Owl’s Head, at right, from the top of Mount Garfield

This mountain, the lopsided, bulbous ridge on the right, is much lower than the one on which I stood to take this picture, but it intimidates me more.It’s known as Owl’s Head, after a portion of its long ridge. Except for the smallish procession of people called peakbaggers who want to climb all of the mountains in New Hampshire over a certain elevation, no one would climb it. It doesn’t seem to want to be climbed. It wants to be by itself.

There’s something scary about it, off by itself there. It is completely in the trees. So to climb it is to understand that you will not get a great sense of where you are. The last stretch of the most viable route to its summit, which may or may not be marked, is a mile-long scramble up a rock slide. You reach the top, and you’re not sure you’re there. This is the Pemigewasset Wilderness, where trails get minimal attention, and this trail is not maintained by any person, although hikers’ boots keep a route stamped out. The bottom of this slide lies 8 miles from the nearest road.

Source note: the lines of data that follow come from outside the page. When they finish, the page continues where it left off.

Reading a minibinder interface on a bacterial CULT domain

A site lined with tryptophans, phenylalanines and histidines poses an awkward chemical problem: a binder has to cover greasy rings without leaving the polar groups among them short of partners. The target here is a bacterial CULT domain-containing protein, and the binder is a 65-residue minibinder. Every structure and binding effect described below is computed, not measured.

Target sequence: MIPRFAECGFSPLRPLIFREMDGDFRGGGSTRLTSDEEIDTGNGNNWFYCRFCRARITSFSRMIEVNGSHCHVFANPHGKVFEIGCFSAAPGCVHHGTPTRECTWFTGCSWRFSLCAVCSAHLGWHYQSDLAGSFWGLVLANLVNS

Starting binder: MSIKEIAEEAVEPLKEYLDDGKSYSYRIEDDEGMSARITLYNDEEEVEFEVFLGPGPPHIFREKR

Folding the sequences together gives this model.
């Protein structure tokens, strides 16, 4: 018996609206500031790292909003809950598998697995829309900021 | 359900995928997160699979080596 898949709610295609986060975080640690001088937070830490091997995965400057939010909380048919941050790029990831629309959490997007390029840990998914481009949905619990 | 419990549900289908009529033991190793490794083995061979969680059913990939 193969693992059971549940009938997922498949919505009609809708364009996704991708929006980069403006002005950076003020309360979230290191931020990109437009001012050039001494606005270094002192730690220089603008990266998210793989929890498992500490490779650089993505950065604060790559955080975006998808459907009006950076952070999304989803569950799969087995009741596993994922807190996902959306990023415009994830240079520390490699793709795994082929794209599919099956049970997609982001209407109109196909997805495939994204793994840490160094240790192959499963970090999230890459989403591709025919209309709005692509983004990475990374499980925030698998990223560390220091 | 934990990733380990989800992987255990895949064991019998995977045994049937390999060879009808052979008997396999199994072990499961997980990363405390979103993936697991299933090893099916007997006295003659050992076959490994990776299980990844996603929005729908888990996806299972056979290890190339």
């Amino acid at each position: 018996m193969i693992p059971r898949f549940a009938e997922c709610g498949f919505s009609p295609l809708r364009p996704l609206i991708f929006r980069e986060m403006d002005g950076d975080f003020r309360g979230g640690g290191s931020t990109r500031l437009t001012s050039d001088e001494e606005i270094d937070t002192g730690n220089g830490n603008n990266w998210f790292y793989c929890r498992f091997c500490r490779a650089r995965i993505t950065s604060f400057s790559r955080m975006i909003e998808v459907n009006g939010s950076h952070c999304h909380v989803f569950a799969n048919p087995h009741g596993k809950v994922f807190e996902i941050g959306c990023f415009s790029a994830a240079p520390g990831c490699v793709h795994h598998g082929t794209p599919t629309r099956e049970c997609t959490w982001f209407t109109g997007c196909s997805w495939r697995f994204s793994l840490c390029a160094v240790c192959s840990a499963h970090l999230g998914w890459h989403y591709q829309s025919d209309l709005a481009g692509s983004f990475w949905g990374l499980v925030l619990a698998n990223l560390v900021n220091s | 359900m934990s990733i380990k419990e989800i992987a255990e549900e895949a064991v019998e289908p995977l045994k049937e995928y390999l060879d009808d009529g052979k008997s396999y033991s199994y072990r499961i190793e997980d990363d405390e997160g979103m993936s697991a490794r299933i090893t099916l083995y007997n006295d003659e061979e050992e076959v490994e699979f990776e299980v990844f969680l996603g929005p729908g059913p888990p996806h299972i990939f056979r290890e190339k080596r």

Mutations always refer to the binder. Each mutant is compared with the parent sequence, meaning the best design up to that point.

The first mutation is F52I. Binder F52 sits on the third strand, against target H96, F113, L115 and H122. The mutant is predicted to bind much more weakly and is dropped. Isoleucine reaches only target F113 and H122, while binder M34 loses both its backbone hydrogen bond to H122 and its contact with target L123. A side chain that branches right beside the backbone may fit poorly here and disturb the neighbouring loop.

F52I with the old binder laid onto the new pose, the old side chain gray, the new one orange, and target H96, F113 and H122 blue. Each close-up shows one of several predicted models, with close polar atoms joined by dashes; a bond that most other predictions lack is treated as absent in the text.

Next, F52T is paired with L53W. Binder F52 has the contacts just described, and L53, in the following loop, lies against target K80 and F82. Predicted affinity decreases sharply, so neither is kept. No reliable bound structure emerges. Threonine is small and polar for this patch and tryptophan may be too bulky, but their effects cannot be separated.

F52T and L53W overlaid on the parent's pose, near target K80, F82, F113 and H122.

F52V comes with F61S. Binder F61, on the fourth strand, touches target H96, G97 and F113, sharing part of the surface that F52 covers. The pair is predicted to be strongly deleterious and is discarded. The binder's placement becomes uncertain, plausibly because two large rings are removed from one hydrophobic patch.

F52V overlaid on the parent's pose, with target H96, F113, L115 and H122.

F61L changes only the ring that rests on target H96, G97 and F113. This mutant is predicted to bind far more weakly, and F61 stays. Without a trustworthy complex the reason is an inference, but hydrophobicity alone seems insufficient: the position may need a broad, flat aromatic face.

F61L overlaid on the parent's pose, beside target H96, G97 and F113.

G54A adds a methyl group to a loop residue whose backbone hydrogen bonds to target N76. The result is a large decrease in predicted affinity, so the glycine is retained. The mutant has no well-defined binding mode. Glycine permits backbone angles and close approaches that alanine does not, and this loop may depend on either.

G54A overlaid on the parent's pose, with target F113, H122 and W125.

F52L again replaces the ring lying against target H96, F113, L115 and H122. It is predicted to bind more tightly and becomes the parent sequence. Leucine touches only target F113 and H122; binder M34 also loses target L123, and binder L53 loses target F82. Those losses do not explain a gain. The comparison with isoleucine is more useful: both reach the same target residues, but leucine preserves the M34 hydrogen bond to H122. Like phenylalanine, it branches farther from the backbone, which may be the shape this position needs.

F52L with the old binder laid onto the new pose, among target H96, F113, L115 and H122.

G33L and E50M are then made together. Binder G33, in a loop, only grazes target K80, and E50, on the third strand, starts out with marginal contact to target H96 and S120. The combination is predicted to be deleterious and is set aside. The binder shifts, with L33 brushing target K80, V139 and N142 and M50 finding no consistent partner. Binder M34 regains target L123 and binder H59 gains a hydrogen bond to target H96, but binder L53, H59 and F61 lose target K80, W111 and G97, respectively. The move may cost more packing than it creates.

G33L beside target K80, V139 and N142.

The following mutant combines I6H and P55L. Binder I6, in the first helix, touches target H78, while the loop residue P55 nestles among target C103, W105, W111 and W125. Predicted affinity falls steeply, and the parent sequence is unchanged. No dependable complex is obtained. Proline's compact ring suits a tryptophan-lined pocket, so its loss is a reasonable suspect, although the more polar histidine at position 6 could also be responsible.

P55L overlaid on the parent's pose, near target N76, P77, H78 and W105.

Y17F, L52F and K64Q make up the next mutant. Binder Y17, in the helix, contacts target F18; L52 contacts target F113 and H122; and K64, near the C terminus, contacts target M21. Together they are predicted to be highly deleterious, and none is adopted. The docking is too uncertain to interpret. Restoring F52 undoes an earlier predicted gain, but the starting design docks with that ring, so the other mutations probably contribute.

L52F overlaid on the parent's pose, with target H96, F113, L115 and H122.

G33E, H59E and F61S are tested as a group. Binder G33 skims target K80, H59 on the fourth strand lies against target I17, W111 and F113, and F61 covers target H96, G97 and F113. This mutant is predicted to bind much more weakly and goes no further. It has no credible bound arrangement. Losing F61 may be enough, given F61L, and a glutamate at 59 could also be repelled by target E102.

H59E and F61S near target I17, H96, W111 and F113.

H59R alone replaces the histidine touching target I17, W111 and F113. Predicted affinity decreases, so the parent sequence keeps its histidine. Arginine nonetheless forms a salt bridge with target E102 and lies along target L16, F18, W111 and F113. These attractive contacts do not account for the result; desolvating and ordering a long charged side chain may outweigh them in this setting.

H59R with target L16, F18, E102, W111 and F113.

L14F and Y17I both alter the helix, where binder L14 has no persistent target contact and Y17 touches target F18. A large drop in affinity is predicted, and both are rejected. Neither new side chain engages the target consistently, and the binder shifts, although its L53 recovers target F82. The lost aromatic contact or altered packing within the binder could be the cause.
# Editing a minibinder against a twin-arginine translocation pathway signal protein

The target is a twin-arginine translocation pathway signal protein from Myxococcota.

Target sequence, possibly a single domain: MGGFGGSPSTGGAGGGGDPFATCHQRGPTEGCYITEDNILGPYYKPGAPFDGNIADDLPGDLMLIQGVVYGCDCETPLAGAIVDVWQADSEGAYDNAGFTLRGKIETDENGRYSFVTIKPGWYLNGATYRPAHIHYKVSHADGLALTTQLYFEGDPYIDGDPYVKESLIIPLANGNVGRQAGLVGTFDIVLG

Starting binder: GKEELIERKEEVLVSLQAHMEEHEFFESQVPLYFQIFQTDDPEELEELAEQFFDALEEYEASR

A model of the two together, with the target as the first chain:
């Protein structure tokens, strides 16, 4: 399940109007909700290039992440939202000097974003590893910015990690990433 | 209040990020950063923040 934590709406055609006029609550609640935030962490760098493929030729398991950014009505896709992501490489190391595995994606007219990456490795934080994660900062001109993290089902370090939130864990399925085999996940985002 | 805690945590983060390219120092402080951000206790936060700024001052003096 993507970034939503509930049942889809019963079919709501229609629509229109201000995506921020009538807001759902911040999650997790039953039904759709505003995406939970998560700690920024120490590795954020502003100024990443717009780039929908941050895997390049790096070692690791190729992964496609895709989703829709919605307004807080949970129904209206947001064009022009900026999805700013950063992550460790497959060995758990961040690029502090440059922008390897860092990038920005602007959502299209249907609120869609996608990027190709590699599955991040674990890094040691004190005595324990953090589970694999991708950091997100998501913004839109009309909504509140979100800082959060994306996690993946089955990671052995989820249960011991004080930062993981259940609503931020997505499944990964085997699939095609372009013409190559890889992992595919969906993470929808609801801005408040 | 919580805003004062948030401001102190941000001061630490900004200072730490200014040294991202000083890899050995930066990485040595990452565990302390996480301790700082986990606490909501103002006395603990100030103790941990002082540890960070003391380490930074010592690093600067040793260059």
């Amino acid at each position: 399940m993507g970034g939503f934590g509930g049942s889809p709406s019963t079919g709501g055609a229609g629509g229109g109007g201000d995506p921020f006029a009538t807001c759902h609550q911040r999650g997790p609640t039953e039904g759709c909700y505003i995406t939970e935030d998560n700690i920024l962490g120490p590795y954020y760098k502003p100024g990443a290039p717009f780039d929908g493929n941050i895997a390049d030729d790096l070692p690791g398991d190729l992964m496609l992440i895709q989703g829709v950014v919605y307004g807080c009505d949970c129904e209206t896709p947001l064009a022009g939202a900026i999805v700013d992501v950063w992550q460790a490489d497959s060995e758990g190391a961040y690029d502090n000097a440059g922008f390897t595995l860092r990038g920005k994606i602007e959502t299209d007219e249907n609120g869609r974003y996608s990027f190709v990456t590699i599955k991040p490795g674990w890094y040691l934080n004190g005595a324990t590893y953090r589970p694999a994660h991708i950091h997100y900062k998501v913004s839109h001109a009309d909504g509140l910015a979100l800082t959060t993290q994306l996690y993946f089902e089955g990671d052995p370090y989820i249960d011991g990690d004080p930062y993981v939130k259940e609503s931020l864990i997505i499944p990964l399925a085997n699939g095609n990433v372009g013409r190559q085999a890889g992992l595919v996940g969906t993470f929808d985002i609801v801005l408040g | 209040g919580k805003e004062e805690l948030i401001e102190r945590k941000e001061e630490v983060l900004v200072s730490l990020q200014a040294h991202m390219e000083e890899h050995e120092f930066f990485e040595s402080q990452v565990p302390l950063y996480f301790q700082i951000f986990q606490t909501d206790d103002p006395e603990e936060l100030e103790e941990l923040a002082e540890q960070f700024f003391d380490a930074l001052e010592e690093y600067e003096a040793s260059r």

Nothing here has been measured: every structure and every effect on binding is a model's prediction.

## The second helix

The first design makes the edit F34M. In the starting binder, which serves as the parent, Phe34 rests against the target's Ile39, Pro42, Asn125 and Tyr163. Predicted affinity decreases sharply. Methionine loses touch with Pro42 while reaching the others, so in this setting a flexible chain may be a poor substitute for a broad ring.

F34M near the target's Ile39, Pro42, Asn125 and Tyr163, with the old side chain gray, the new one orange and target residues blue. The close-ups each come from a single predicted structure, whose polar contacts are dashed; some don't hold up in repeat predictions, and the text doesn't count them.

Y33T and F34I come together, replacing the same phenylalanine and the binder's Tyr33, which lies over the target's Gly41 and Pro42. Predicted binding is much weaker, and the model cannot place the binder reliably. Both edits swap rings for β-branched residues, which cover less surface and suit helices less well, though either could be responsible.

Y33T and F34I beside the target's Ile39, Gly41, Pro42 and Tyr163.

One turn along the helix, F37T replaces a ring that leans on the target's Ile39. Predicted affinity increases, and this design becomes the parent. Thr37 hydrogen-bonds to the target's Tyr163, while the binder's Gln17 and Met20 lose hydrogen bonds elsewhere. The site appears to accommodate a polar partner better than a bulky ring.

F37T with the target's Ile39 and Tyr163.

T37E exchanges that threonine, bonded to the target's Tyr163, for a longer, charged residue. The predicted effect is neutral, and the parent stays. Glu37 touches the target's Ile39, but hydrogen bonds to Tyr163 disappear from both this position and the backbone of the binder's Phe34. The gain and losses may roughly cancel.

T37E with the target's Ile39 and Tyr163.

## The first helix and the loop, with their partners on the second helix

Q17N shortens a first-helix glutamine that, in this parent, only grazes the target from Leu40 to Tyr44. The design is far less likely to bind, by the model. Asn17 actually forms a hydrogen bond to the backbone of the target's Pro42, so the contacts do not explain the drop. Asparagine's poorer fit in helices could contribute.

For years I have said I would never climb it because I’m not a peakbagger; the mountains taught me, step by step, that if you race to summits and back down, you miss a lot. The summit is almost beside the point. Mountain climbing is about the trip over and past. Mountains taught me to slow down and not to tick off summits on a list. Except this year I’m ignoring this advice, and loving it. I have decided to finish climbing a group of 48 mountains on a list. They are the 4,000-footers in New Hampshire. To make this list, a mountain must top out at above 4,000 feet above sea level. But it also must rise 200 feet from the low point between it and another peak on a ridge. There are several 4,000-foot peaks that rise gloriously above treeline and have made me regain faith in everything good, but which don’t qualify as a 4,000-footer because they lie too close to another high one. Mount Guyot is one of those.

But Owl’s Head stands alone, and its 4,025-foot elevation beckons. Starting September 8, I am eating my previous words and going to New Hampshire to peakbag the last seven 4,000-footers I have yet to see. Owl’s Head will be first. I’m getting the ugly one over with, and I know that it is this mountain, more than any of the others, that will have something to say to me.